追寻“生活的真相”
——《远航》中的意象叙事探析
2015-04-16陈研
陈研
(福建农林大学文法学院,福建福州350002;福建师范大学外国语学院,福建福州350007)
追寻“生活的真相”
——《远航》中的意象叙事探析
陈研
(福建农林大学文法学院,福建福州350002;福建师范大学外国语学院,福建福州350007)
《远航》被普遍认为是伍尔夫早期创作的现实主义小说,然而婚姻前景与死亡结局所形成的矛盾情节引发了评论界的焦虑。从与情节叙事并置的意象叙事入手,分析文本如何将婚姻与死亡呈现为女性内心互为关联的“生活的真相”,为后维多利亚时期女性自我发展开拓空间。
《远航》;生活的真相;矛盾情节;意象叙事
弗吉尼亚·伍尔夫的处女作《远航》被普遍认为代表其早期创作的传统现实主义风格,讲述了女主人公蕾切尔由不谙世事的少女成长为即将步入婚姻的新娘却突然遭遇死亡的故事。小说中出现的诸如意识流动、象征隐喻等现代主义元素则被视为其小说形式革新的萌芽而引发关注。
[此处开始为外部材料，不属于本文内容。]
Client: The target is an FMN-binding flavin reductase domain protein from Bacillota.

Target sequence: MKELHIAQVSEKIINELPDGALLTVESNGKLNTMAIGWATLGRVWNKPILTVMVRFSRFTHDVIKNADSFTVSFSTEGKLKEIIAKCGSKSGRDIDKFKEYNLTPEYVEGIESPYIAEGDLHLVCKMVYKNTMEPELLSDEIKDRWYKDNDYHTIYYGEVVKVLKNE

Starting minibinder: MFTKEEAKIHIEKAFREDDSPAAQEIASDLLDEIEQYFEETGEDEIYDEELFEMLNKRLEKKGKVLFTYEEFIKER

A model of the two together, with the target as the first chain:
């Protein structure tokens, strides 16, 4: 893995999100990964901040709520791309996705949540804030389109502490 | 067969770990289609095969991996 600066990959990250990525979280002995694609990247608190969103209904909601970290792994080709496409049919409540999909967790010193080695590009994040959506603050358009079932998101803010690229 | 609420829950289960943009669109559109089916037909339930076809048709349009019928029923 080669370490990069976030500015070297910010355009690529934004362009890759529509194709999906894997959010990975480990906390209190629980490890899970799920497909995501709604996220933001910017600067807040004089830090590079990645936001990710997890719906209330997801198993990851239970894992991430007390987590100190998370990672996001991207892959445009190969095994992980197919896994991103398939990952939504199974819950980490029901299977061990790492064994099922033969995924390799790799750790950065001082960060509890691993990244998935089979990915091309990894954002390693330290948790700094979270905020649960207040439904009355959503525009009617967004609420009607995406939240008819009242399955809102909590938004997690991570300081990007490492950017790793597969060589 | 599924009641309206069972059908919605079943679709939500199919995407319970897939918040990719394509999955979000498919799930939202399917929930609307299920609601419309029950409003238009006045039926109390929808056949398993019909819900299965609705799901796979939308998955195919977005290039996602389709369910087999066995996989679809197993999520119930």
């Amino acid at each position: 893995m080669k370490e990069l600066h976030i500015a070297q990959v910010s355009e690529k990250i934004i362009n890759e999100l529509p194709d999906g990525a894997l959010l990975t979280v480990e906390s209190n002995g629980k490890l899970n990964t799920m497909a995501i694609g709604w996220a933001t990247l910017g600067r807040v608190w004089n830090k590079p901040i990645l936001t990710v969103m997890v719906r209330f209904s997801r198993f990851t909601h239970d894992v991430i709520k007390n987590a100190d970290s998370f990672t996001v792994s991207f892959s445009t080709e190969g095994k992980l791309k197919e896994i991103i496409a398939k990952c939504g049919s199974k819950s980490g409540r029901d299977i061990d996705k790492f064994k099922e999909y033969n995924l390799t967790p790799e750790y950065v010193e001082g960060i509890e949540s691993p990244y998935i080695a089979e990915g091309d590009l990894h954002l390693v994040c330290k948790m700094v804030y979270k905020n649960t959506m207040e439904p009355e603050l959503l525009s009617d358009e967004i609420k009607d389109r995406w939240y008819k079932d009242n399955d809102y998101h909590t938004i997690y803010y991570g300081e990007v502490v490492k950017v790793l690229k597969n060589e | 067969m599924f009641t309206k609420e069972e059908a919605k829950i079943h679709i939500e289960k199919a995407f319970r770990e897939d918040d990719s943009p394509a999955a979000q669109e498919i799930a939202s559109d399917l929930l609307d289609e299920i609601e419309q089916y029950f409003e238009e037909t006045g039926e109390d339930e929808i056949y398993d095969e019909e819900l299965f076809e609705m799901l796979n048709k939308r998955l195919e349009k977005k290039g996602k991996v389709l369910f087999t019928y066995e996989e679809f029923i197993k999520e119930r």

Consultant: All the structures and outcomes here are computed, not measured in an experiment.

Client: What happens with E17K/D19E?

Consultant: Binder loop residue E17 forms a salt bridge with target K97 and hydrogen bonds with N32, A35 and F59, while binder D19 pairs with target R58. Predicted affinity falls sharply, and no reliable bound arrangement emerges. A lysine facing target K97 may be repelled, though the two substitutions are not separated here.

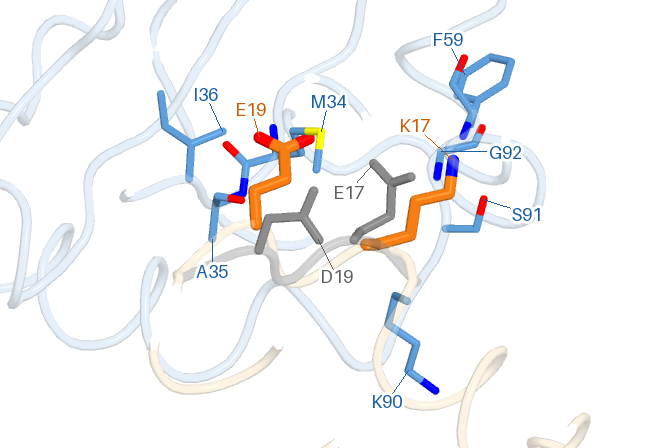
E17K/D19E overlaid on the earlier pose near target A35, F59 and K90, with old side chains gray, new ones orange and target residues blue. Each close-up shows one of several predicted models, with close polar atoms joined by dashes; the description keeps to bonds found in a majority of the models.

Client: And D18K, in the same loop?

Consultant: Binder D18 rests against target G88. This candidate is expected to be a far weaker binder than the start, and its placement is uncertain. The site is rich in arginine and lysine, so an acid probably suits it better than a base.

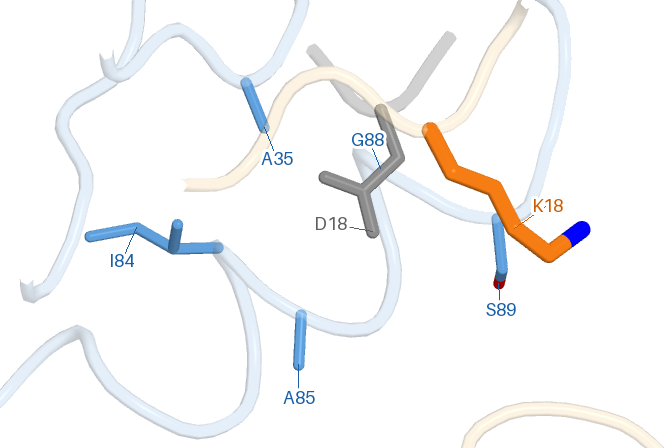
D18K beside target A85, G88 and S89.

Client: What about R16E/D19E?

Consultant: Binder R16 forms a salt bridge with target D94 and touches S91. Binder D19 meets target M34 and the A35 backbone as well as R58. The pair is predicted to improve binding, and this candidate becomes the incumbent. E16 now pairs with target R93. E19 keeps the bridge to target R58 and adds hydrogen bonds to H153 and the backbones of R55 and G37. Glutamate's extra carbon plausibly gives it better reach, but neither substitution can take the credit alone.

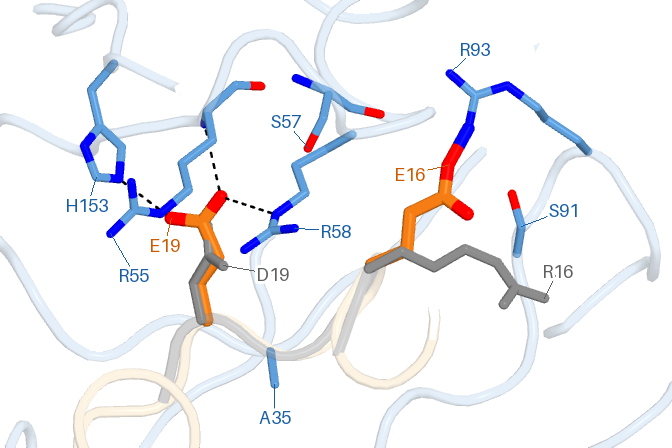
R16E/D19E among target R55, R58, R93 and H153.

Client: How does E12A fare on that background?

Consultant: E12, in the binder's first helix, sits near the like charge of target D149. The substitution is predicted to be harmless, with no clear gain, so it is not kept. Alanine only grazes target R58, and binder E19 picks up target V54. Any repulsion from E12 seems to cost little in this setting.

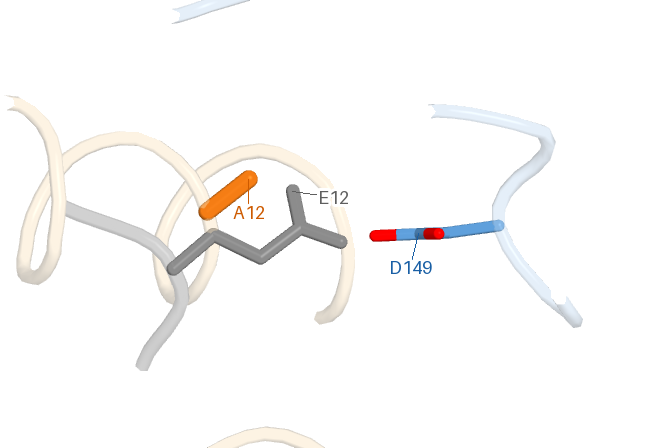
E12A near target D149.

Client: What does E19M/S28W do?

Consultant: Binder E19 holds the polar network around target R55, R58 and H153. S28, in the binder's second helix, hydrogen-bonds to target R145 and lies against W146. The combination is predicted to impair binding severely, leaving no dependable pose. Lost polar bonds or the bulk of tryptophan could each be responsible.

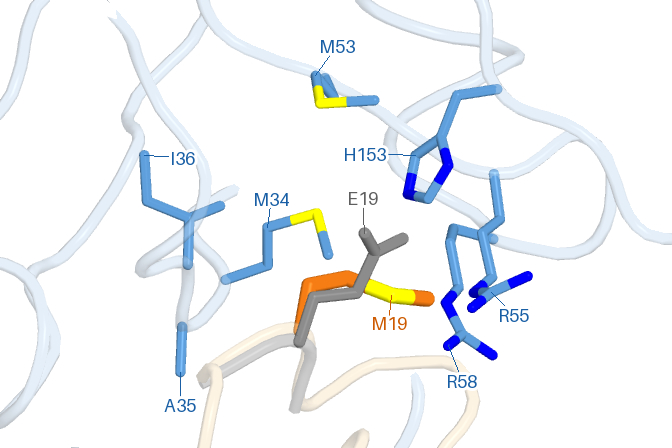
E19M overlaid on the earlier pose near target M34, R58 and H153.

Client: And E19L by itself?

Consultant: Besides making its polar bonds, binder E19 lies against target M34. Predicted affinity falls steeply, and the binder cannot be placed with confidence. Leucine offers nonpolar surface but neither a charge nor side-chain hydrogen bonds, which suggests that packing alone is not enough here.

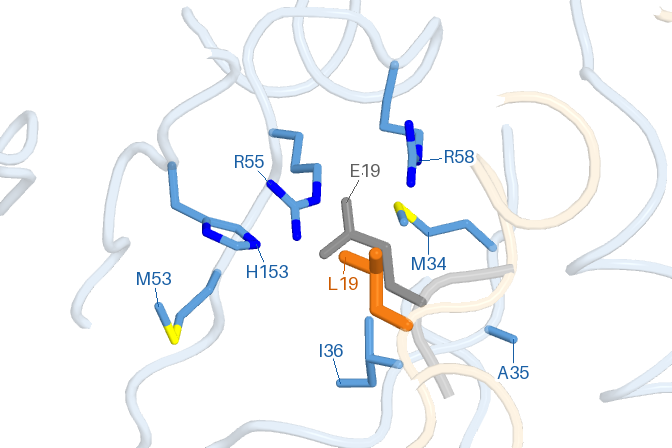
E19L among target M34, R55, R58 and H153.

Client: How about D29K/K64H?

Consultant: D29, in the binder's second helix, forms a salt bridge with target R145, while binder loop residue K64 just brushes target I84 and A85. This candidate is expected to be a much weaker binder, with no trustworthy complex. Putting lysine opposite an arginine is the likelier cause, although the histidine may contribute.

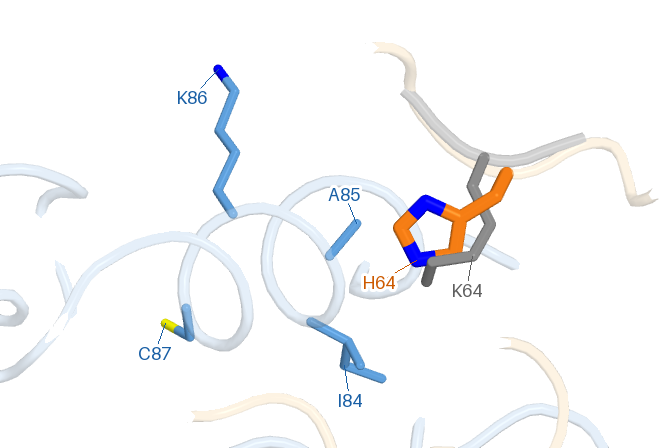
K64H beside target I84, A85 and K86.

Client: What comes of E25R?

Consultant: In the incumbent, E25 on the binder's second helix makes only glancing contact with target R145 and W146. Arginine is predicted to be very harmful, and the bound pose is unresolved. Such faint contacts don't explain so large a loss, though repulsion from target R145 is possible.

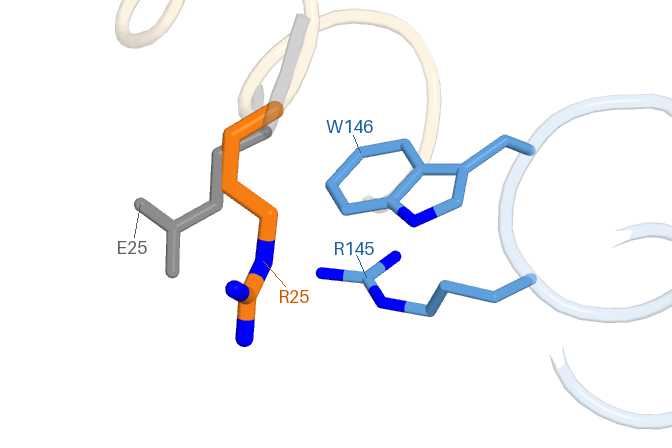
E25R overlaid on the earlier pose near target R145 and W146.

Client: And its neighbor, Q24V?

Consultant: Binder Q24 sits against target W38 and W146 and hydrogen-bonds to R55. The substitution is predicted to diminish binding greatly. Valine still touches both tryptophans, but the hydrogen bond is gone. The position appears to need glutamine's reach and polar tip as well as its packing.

瞿世境认为这部小说结合着2种截然不同的风格,既是一部具有明显的故事线索的人间喜剧,又是一部象征主义作品[1]。但有评论特别针对“蕾切尔之死”提出质疑,认为小说所讲述的女主人公的病逝悲剧毫不连贯,破坏了小说的整体性[2]。的确,女主人公的暴病身亡与婚姻预设背道而驰,颇显突兀,然而纵观全文,与情节叙事并置的意象叙事不仅从女性视角出发将婚姻等同于死亡并赋予死亡新的生命,而且幻化时空创造出一个不以婚姻为目的的情感迷宫,彻底否定了维多利亚父权制社会将婚姻作为女性成长终点的传统导向,由此化解了表层的情节矛盾,揭示出小说中女性人物不断拷问的“生活的真相”的深层意义。
一、生死交织的主导意象
主导意象是指位于作品中心位置,对作品整体起到统摄主题作用的意象,因而又被称作主题意象。诺斯罗普·弗莱认为,反复出现的或最频繁重复的意象构成了基调,而一些变异的,插曲性的和孤立的意象则从属于这个基调,它们共同组成了一个等级结构[3]。伍尔夫在其现代主义创作中大都采用了这种主导意象的叙事结构并体现于小说的标题中,如《雅各的房间》中的“房间”,《达洛维夫人》(原名《时光》)中的“钟声”,《到灯塔去》中的“灯塔”,以及《海浪》中的“海浪”。然而,《远航》中主导意象的设置却易为情节叙事所遮蔽而不被评论界所关注。事实上,早在这部延续现实主义风格的处女作中,伍尔夫就开始了根据书名选择主导意象的尝试,大海和轮船这2个主导意象不仅融为一体且与标题“远航”呼应,还将看似充满生机的婚姻与死亡联系起来,成为情节矛盾的调节剂。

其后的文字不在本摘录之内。